Your output should be the line that contains "Q: Trial 2 changes" and all lines after it in the records, retyped exactly through the last one.

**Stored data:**

============

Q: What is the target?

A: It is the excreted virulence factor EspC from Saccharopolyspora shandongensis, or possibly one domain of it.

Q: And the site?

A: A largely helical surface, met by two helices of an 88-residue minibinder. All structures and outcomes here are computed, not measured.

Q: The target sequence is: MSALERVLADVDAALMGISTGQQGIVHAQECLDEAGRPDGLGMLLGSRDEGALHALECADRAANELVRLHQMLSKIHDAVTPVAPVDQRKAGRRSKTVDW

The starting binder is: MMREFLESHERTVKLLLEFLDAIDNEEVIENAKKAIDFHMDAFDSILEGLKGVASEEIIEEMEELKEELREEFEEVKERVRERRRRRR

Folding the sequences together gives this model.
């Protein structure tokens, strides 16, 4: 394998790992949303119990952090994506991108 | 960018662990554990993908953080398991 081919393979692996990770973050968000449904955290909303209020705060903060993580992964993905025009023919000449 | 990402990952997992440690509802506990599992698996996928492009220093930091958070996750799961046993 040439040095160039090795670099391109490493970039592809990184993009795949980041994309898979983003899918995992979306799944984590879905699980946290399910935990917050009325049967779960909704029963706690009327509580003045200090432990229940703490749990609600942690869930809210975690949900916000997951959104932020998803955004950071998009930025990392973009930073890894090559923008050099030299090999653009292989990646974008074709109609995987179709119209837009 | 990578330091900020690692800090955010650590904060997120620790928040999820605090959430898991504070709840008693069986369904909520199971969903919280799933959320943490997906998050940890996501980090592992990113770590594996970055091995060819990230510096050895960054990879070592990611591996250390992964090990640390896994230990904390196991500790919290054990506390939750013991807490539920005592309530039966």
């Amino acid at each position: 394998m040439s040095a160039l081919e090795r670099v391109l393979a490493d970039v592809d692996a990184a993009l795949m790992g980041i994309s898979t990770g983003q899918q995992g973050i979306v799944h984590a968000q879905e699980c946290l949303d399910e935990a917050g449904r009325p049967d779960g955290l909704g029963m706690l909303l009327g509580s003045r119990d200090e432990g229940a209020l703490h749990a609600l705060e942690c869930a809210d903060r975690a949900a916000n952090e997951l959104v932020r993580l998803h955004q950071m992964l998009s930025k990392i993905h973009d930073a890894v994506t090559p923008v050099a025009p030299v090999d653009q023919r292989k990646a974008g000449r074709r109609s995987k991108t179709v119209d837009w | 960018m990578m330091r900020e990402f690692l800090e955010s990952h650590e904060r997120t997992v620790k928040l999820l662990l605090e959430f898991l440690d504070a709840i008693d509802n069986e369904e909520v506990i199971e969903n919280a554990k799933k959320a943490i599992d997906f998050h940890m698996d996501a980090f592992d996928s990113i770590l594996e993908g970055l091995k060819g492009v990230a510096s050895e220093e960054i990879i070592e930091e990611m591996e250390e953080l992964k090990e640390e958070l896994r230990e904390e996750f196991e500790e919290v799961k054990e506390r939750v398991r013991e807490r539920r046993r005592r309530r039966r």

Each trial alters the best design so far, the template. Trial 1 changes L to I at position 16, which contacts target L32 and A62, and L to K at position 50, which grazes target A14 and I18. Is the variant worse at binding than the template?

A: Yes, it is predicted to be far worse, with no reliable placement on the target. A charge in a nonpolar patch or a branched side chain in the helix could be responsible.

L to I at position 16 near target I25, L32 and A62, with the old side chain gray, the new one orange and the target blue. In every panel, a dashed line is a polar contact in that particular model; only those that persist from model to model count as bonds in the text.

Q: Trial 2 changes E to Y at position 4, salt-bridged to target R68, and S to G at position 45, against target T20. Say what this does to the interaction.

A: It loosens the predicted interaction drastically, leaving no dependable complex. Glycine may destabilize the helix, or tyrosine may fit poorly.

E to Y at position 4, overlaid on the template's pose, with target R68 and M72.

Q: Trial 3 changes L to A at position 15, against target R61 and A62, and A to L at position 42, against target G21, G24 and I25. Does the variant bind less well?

============

**REPLY:**
Q: Trial 2 changes E to Y at position 4, salt-bridged to target R68, and S to G at position 45, against target T20. Say what this does to the interaction.

A: It loosens the predicted interaction drastically, leaving no dependable complex. Glycine may destabilize the helix, or tyrosine may fit poorly.

E to Y at position 4, overlaid on the template's pose, with target R68 and M72.

Q: Trial 3 changes L to A at position 15, against target R61 and A62, and A to L at position 42, against target G21, G24 and I25. Does the variant bind less well?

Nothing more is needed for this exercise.